What the task asks -> Set down, exactly as they appear, the line containing "Variant 1. Gln14" and all subsequent lines through the end of the material below.

Data for review ->
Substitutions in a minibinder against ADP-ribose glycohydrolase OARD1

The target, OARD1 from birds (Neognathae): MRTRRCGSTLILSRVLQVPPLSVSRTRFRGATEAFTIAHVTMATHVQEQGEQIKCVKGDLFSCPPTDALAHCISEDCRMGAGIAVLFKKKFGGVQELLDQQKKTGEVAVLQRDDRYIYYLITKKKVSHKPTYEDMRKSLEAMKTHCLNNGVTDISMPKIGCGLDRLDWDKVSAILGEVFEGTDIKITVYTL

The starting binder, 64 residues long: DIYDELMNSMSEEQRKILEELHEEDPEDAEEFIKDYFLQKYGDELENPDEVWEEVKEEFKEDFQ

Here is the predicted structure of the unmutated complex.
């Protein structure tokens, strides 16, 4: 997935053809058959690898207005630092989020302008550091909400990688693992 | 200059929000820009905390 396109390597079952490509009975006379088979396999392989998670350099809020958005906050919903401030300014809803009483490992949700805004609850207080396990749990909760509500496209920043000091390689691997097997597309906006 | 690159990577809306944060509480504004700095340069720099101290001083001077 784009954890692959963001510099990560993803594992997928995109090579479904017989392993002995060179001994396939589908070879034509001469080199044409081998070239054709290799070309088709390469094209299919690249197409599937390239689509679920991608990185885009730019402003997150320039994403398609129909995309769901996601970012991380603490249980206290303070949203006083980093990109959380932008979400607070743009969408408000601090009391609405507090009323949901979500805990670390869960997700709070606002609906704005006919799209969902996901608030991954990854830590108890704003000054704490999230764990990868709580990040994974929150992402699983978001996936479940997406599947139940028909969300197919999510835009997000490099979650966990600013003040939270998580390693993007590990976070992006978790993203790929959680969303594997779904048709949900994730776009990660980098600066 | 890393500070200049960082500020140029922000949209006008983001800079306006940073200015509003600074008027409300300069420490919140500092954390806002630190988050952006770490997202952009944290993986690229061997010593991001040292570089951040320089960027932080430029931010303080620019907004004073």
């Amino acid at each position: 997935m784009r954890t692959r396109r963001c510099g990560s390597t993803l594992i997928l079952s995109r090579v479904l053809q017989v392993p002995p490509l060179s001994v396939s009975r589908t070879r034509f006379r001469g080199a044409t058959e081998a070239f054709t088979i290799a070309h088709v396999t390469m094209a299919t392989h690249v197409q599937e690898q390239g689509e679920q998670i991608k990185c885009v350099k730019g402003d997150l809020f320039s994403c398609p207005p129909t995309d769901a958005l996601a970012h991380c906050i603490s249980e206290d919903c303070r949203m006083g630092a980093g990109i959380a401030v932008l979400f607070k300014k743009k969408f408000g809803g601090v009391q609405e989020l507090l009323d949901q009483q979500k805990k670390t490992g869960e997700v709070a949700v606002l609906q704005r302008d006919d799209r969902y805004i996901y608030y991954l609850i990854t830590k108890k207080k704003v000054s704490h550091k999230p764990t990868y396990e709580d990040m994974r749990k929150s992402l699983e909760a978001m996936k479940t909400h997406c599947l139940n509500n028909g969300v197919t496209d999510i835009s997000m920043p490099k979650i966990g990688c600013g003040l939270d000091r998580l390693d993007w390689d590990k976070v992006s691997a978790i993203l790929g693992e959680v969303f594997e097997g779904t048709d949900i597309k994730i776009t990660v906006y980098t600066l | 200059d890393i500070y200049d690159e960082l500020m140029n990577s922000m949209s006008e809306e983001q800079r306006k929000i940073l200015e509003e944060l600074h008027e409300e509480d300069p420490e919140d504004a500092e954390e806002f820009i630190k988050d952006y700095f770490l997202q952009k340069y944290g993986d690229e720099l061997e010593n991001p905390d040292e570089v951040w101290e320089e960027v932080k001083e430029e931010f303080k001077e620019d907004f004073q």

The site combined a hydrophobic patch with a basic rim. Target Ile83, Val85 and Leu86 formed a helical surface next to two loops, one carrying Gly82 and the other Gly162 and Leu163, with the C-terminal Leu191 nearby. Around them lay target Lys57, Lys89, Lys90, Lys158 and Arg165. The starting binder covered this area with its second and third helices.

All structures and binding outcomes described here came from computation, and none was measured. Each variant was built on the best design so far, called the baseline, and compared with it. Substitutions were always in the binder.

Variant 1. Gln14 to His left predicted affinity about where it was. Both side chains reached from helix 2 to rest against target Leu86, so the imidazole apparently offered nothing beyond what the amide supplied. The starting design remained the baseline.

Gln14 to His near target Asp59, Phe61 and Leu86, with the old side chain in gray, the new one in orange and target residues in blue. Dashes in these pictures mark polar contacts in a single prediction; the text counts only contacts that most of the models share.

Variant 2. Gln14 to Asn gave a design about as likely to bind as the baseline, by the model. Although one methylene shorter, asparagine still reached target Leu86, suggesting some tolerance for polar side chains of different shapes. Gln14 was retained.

Response below ->
Variant 1. Gln14 to His left predicted affinity about where it was. Both side chains reached from helix 2 to rest against target Leu86, so the imidazole apparently offered nothing beyond what the amide supplied. The starting design remained the baseline.

Gln14 to His near target Asp59, Phe61 and Leu86, with the old side chain in gray, the new one in orange and target residues in blue. Dashes in these pictures mark polar contacts in a single prediction; the text counts only contacts that most of the models share.

Variant 2. Gln14 to Asn gave a design about as likely to bind as the baseline, by the model. Although one methylene shorter, asparagine still reached target Leu86, suggesting some tolerance for polar side chains of different shapes. Gln14 was retained.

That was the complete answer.